Au niveau de l’histoire, le Dr Nefarious est mis de côté au profit d’une nouvelle tête, celle de la criminelle Vendra Prog. Au début du jeu, Ratchet est chargé de conduire Vendra en prison, mais cette dernière est libérée par son frère Neftin. Le scénario ne casse évidemment pas trois pattes à un Lombax et n’approfondit peut-être pas la mythologie de la franchise autant qu’on le voudrait, mais il est néanmoins porté par un sympathique duo de vilains. On notera aussi la bonne qualité générale du doublage français. Très soigné graphiquement, les environnements sauvages étant les plus réussis, Nexus affiche des graphismes bien plus détaillés que dans le dernier Ratchet & Clank traditionnel, à savoir A Crack in Time, qui remonte à 2009. La fluidité s’en ressent par moment, d’ailleurs, et comme à chaque fois qu’on lance un jeu PS3 maintenant, les limites de la génération n’arrêtent plus de nous sauter aux yeux et de nous donner envie de brancher une PS4. A noter aussi quelques problèmes de collisions ici et là qui semblent trahir un développement parfois un peu hâtif pour cette sortie automnale. Comme toujours, Clank aura droit à ses propres phases de jeu. Il s’agit cette fois de quelques stages en 2D basés sur la gravité. Etant donné la façon dont ces séquences nous coupent de l’aventure principale, on apprécie surtout qu’elles ne soient pas trop complexes.
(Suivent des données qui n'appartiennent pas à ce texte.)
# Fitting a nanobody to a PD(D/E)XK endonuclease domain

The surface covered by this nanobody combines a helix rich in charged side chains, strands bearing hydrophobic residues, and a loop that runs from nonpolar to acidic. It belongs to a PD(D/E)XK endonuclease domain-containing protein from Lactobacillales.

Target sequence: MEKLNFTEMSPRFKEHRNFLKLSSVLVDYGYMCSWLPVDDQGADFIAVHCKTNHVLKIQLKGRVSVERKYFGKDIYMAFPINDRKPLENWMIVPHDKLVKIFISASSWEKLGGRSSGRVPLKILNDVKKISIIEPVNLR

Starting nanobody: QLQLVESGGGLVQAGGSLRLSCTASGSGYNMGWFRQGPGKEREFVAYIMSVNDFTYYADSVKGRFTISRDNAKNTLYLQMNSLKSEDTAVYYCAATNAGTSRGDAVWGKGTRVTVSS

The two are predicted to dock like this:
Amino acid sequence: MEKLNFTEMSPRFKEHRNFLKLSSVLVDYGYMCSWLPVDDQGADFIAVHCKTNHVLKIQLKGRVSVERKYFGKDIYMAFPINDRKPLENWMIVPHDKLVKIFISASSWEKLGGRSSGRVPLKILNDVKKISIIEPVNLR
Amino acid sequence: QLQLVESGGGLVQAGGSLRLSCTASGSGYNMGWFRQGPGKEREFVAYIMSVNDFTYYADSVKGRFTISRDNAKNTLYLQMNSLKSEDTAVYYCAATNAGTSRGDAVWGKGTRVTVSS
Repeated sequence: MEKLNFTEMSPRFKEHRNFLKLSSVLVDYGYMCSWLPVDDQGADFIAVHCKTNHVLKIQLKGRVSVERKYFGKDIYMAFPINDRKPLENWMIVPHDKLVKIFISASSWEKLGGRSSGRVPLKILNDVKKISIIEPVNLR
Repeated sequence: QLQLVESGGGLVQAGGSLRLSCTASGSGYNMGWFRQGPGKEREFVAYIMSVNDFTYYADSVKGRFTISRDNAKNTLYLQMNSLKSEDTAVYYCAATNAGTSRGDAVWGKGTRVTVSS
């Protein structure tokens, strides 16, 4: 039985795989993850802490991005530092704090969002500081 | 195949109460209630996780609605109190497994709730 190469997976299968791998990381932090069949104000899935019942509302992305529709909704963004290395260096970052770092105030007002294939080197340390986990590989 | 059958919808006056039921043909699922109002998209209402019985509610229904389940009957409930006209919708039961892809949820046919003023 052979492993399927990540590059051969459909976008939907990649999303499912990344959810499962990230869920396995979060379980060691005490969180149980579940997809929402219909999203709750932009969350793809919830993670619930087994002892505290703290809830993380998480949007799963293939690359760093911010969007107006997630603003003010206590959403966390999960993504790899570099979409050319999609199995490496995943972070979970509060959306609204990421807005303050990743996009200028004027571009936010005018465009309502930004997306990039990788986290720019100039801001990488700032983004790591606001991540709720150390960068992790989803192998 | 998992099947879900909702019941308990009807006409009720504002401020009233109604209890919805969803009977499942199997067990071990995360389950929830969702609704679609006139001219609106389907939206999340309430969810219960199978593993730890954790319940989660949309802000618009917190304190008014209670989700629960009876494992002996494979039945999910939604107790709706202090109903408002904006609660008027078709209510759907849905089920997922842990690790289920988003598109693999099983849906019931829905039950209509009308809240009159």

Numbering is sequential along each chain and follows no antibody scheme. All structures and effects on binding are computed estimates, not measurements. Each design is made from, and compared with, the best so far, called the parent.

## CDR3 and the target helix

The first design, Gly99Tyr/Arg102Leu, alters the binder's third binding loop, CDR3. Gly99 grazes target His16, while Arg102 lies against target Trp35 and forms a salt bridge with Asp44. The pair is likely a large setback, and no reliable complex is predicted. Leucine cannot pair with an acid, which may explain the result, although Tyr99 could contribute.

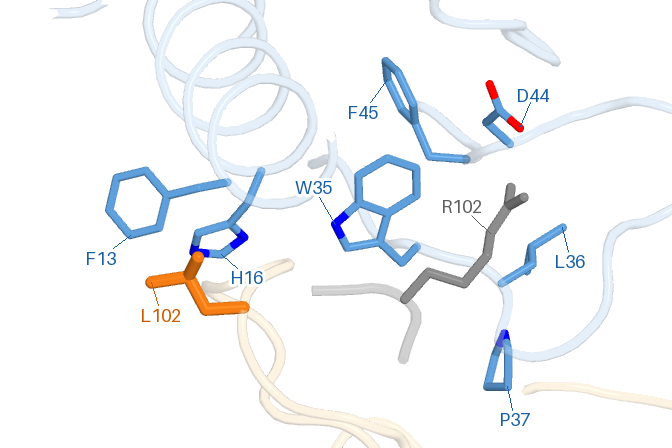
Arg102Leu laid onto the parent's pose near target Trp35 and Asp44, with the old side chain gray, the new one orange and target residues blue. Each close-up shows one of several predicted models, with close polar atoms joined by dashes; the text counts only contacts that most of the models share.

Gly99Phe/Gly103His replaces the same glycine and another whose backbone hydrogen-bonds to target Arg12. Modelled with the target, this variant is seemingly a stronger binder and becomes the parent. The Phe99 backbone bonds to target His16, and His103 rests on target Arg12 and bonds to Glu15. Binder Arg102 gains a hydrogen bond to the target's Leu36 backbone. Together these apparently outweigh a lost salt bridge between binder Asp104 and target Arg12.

Conformément à son prix de 30 euros, Nexus affiche une durée de vie proportionnellement réduite de moitié. Disons 6 heures pour terminer l’aventure en ligne droite. Il y a cependant un certain nombre de secrets à trouver pour compléter les planètes à 100% et, bonne surprise, la présence d’un New Game+ permettant de recommencer le jeu en gardant toutes ses armes et en débloquant de nouvelles versions dites Omega. Le rapport densité|prix du jeu est loin d’être malhonnête, mais ça ne veut pas dire que les fans seront tous comblés. Car Ratchet & Clank Nexus, c’est un peu comme être invité par un grand chef pour se faire servir un demi-repas. Alors qu’on nous met sous le nez un jeu aussi efficace qu’amusant et bien rythmé, il est forcément frustrant que Insomniac n’ait pas eu le loisir (ou la volonté) de réaliser un vrai AAA en guise d’au revoir à cette génération, peut-être trop pressé de rejoindre la couche de son nouvel amant, Microsoft. Ecourtée par manque d’ambitions, la conclusion des aventures de Ratchet & Clank sur PS3 ne se fait donc pas sous la forme d’un feu d’artifice. Ceci dit, quand le breuvage a aussi bon goût, on ne le jette pas dans l’évier sous pretexte que le verre n’est qu’à moitié plein.